It really is amazing to me how one little thing can seem to trigger a mountain of emotions to suddenly pour out.
I brought my car in today to patch one of my tires and ended up needing to replace 2 tires and fix my alignment.
As annoying, and unfortunately more expensive than I was planning the visit to the mechanic's to be, it did NOT warrant the meltdown that I had in the waiting area. Well, silent meltdown.

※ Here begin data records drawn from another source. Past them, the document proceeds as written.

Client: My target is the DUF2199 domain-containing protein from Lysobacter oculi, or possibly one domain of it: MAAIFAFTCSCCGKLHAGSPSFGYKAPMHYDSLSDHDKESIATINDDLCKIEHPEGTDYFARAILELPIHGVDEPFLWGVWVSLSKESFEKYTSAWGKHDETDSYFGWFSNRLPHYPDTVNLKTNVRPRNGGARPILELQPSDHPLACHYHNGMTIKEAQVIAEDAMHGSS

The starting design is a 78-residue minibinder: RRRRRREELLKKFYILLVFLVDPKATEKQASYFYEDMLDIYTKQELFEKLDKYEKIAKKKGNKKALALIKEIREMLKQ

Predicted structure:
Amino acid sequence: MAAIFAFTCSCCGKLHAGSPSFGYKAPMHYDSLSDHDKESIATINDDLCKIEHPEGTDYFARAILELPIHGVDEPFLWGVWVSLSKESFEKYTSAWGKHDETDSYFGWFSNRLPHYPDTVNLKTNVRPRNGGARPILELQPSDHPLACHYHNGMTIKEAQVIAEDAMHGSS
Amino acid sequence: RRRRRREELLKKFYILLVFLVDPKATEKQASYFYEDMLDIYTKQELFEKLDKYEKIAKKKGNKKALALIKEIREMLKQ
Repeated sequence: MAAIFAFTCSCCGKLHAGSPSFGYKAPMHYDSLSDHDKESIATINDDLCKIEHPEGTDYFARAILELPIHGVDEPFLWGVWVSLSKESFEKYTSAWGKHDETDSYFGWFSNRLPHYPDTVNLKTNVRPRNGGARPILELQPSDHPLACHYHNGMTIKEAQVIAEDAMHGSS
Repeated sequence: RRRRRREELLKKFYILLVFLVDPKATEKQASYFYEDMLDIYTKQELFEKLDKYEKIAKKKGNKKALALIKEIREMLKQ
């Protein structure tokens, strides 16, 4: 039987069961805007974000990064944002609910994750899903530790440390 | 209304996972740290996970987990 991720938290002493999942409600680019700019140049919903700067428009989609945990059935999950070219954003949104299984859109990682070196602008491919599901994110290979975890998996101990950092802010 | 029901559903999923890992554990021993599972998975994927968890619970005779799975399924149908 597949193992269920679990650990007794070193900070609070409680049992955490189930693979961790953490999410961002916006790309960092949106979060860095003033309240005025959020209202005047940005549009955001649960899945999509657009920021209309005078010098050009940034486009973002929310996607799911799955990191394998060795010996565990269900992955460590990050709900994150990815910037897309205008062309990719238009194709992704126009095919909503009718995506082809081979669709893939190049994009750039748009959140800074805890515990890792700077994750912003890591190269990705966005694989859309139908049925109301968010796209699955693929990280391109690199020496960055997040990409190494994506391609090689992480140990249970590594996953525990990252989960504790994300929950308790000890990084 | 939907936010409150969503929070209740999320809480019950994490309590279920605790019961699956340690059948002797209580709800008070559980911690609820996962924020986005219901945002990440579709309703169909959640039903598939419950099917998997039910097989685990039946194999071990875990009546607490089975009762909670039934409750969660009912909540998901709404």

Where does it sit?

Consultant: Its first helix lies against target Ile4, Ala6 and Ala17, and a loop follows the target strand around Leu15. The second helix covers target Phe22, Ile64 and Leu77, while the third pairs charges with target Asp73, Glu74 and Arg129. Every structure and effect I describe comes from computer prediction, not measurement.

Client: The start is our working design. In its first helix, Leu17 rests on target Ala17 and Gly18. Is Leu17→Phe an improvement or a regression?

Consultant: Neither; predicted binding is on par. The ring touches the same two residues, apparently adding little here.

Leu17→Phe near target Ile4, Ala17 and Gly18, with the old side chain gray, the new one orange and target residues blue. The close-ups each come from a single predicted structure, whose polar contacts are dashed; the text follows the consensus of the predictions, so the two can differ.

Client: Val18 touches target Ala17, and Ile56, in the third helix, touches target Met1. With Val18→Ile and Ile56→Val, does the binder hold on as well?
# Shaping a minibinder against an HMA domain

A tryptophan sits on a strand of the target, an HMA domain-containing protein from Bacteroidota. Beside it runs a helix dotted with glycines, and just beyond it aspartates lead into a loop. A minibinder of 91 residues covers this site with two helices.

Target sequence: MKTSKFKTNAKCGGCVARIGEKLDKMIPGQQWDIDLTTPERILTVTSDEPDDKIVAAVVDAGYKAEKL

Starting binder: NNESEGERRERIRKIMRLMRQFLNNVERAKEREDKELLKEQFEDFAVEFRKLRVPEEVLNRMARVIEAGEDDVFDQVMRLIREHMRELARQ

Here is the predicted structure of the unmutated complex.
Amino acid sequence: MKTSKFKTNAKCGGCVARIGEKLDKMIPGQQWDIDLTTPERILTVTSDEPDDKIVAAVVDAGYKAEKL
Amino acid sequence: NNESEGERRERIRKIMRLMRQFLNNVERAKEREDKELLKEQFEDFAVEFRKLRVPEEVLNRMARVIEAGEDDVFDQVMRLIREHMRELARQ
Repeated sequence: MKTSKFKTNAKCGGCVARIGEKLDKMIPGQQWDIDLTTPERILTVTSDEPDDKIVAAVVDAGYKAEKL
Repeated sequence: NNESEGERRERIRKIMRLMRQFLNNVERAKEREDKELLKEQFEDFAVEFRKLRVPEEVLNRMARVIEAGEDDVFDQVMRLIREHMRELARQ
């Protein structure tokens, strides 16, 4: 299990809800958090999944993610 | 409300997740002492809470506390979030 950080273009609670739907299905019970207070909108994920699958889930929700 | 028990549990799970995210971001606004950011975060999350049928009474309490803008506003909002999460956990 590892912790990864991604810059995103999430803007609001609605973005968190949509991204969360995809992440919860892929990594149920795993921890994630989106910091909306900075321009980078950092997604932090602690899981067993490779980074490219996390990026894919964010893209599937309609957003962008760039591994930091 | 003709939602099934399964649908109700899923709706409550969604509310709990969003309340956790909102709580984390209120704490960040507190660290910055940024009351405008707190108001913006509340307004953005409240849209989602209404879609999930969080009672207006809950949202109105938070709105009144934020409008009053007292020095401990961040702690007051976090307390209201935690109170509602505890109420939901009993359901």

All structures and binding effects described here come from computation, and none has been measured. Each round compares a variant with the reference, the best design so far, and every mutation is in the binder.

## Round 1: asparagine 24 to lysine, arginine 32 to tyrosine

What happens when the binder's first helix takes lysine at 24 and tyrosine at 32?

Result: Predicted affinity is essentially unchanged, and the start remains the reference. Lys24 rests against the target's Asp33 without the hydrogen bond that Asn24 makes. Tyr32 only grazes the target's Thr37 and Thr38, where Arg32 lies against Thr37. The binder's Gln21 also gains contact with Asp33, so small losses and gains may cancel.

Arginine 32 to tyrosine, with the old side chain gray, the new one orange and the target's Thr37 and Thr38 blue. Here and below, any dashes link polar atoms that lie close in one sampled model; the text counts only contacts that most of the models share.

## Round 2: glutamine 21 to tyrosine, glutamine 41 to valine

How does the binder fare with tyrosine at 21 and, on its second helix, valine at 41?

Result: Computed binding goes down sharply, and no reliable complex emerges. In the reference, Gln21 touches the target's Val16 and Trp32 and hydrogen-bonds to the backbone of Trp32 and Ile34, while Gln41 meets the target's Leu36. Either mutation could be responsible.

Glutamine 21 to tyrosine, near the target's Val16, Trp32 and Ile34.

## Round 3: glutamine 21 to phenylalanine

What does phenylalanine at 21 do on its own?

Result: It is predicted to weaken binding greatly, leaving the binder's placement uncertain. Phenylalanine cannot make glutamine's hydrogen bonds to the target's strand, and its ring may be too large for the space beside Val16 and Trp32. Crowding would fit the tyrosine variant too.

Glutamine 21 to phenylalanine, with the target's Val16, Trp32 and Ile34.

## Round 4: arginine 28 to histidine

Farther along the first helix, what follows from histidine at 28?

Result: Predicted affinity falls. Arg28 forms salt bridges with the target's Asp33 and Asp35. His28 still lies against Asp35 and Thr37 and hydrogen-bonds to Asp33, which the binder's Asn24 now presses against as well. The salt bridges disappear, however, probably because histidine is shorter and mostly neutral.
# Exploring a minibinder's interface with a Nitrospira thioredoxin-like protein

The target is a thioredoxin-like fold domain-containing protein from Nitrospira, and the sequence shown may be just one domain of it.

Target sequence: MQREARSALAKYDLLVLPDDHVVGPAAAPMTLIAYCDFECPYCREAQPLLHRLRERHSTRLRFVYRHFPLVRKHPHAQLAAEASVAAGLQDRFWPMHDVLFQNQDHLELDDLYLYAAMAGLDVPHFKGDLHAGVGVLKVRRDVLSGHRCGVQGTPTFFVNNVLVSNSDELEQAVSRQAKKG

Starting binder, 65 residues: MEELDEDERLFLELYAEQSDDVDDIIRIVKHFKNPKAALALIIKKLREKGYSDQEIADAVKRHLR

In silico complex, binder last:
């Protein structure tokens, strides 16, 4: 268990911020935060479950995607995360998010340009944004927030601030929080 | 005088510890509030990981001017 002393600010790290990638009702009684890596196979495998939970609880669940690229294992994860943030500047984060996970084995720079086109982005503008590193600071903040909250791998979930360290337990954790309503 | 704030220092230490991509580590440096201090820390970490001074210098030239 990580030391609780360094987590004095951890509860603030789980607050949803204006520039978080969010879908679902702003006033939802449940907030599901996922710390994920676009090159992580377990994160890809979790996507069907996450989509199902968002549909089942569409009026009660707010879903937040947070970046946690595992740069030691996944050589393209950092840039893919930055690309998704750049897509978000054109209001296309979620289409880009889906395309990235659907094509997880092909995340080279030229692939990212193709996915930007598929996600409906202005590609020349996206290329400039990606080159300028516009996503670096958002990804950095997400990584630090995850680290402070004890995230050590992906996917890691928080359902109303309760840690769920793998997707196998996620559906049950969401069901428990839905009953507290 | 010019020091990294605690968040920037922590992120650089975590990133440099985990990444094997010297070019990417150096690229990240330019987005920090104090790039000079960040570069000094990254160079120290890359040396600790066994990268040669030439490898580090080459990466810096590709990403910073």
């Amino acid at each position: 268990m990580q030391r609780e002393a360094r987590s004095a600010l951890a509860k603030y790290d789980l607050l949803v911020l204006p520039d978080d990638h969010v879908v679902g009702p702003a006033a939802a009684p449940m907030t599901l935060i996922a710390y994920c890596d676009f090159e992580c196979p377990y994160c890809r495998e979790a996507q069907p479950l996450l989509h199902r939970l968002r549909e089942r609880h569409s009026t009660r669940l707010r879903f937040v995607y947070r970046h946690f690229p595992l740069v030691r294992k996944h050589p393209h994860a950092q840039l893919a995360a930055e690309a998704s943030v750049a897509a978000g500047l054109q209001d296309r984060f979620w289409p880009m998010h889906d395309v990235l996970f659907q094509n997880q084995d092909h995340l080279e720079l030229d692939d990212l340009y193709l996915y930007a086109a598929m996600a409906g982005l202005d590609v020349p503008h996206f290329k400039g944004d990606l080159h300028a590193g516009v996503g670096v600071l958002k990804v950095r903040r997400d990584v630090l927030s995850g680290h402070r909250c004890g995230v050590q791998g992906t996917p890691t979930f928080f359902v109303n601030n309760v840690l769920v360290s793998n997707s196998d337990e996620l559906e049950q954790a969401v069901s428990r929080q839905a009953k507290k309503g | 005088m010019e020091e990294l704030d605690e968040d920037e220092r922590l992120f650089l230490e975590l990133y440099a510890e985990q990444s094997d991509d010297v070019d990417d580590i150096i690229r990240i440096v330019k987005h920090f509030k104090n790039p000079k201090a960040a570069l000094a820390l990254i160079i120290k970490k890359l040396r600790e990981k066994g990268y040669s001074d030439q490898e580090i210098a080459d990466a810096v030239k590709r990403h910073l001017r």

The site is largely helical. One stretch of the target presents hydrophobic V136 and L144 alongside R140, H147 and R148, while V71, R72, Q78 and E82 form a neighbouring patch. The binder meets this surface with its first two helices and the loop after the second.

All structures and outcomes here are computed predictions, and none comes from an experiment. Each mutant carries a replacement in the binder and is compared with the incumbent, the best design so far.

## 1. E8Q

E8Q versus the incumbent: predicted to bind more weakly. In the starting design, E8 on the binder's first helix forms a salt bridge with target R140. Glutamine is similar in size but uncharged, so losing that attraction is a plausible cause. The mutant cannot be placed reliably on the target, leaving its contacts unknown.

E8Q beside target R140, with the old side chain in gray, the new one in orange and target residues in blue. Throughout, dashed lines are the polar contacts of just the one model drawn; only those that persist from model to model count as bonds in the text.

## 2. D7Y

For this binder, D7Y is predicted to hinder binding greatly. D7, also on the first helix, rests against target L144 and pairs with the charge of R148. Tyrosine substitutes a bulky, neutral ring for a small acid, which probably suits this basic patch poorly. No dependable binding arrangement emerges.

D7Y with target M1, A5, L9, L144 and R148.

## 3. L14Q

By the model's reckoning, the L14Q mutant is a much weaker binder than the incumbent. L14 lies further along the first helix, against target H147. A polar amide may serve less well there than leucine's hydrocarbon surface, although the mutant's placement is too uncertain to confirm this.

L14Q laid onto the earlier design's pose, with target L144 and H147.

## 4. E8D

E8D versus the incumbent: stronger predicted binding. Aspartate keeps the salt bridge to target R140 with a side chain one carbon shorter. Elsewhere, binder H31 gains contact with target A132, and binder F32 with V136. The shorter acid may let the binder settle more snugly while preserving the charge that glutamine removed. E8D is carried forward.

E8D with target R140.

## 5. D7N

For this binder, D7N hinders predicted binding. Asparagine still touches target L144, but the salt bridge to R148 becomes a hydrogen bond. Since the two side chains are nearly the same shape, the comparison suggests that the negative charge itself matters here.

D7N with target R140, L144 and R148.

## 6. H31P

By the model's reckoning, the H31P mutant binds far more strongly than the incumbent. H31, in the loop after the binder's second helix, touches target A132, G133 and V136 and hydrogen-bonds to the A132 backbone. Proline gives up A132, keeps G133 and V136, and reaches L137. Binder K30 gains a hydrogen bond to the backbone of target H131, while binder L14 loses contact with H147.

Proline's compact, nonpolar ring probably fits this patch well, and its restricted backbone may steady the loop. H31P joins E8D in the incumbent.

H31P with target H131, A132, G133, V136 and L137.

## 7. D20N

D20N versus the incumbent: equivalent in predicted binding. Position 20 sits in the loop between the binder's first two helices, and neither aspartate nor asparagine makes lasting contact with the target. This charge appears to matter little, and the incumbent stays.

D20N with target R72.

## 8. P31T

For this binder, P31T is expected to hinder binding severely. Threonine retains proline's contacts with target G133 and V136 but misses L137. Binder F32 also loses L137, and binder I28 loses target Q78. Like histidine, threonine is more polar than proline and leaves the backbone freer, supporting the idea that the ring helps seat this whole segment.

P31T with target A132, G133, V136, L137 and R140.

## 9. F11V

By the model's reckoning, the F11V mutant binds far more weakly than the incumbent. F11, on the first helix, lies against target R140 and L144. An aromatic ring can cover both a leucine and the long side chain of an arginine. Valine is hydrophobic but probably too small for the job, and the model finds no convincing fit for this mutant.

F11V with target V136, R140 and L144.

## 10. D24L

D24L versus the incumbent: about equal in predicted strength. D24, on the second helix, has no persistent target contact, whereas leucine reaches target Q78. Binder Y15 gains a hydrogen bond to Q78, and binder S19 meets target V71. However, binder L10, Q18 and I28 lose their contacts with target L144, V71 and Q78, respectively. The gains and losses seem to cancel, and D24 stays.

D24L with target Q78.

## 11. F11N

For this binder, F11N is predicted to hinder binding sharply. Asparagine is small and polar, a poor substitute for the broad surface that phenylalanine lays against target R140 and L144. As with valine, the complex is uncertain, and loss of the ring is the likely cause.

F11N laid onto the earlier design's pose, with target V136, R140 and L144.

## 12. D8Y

Fortunately, my back was to everyone coming into the shop and also to the guy working at the counter. When he finally realized that I was sobbing he was very sweet and said that I was going to make HIM cry.
He asked "what's wrong".
I couldn't think of anything to say without pouring out say.....the last 3 or 4 years of my life...so I just shook my head and cried more. And I promised him that I will be fine.
And that is the truth. I will be fine.
|(little peanut due in April)|
But today, I just feel like 'The Big Engine That Couldn't'.
Today, I feel like I can't possibly continue to work at my 2 jobs. I'm too tired. My hips hurt. My back hurts. It's too hard to co-ordinate babysitting....
Today, I feel like I can't possibly go back to having an infant. The sleepless nights, weeks, months. The nursing, the crying, the colic....
Today, I feel like I can't possibly have enough love in me to give to 3 children. Enough patience. Enough energy. Enough resources.....
I just can't possibly, CAN'T POSSIBLY believe that I can do this on my own.
I can't. I can't. I can't.
But, somewhere in there- deep down- I know that I can.
Somewhere deep down, I know that I have the strength.
And although I have always been strong, over the course of the last few years I have found strength that I never realized that I had.
I have found strength in faith.
I have found strength in being weak.
I have found strength in being vulnerable.
I have found strength in letting my tears fall.
And so, now that my tears have fallen, tomorrow I will start a new day. And I will be strong. For me. For my boys.
Feeling alone, but very loved.
Feeling depleted, but still breathing.
Feeling hopeless, but somehow connected to something greater than me.